Billy plays bass, drums and keyboards in no less than three local outfits right now. It keeps him free, relaxed and pervasively unemployed, sleeping over friend's houses so he can perform his breakfast magic three or four times a month.
"You know what's great for hangovers? Enfamil. I mean it's awful stuff, don't kid yourself. But it works, man. It's sweet. Have that right before your Bloody Mary or your Mimosa. I'm telling ya, it works."
Billy hasn't always done the cooking thing free of charge. Once in a while he actually gets paid for it. He's worked at Fiddleheads in Royal Oak and Slows in Detroit and a couple in the Machus chain. He's made sushi at the Dally in the Alley and the Fourth Street Fair and has catered a few events as well.

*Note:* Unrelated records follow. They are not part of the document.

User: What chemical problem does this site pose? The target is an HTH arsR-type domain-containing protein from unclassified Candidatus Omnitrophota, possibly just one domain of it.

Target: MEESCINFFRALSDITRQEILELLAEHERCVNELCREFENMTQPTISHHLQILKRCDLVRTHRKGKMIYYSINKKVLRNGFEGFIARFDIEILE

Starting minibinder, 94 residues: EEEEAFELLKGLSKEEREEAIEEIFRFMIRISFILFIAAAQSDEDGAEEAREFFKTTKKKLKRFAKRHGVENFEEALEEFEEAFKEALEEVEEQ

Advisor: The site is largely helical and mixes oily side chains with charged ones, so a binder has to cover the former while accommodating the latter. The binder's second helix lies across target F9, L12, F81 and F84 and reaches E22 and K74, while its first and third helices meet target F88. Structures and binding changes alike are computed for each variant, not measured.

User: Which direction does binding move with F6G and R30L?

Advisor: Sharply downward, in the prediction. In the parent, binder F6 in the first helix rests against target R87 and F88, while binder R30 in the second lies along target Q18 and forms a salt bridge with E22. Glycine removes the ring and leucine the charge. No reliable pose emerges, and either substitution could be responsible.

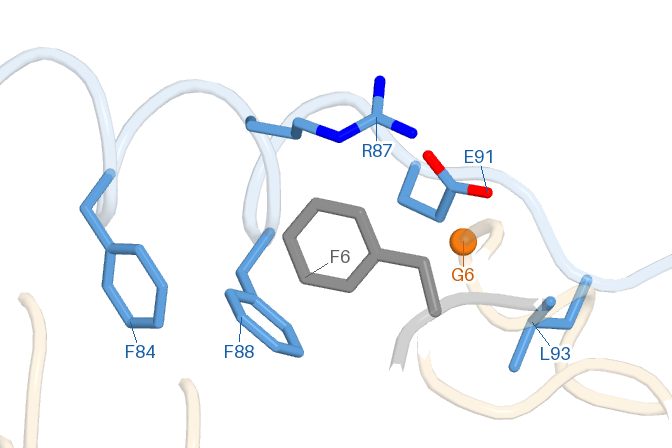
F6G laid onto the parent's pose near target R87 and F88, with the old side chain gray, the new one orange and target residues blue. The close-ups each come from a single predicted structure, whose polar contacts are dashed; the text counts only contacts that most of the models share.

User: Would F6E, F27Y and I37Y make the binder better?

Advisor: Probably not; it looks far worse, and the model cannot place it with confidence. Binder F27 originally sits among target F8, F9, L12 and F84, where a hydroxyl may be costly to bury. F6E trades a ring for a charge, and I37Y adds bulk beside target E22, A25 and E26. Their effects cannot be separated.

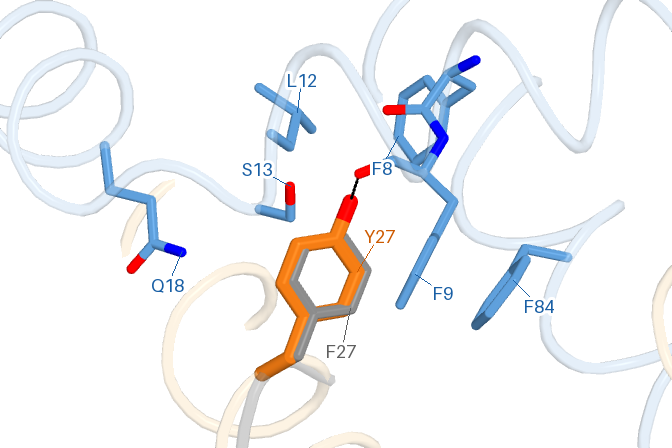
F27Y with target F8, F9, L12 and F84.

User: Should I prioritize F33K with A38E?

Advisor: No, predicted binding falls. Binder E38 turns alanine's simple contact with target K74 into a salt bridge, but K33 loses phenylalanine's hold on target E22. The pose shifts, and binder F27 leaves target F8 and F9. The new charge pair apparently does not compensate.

"The whole thing with kitchen jobs in Detroit is that they don't pay enough. Maybe nine bucks an hour if you're lucky. Same job in Chicago will get you 15 an hour. Then you got the whole 'Bossy Chef Complex' you have to deal with. The entitlement that comes with being top dog. By choice, I never wanted to be top dog. I mean, it's understandable though. The responsibility is large, and a lot of money is on the line, so it's easy to become an asshole."
So Billy stays out of the commercial kitchens for now. He's concentrating on music, concentrating on finishing another degree in less than eight years, and concentrating on the gnarly, dirty-orange potato he slowly turns over in his palm.
"The sweet potato," he muses "That's God's potato." His laughter melts into the pan with the sizzling onions as his guests await their medicine.
Recipe for Billy Ciesliga's "Poor Man's Benedict"
4 eggs
8 slices fried Canadian bacon (or any other "questionable" Polish deli meat)
4 toasted English muffin halves
Capful of white vinegar
Salt & Pepper
Fake Hollandaise
2 slices any cheese you want1 tablespoon any mustard you want
2 tablespoons mayonnaise
Dash of Worcestershire sauce
Juice from half a lemon
Bring 4 quarts water to a boil. Add tbsp. of salt and the vinegar. Drop in eggs for two minutes to poach.
Remove eggs. Place two slices Canadian Bacon on each English muffin half. Place eggs on top of muffin halves. Spoon sauce over eggs. Salt and pepper to taste.
To prepare Fake Hollandaise: In small microwaveable bowl, combine the cheese and mustard and mayo. Microwave in 30-second intervals till soft. Stir in lemon juice.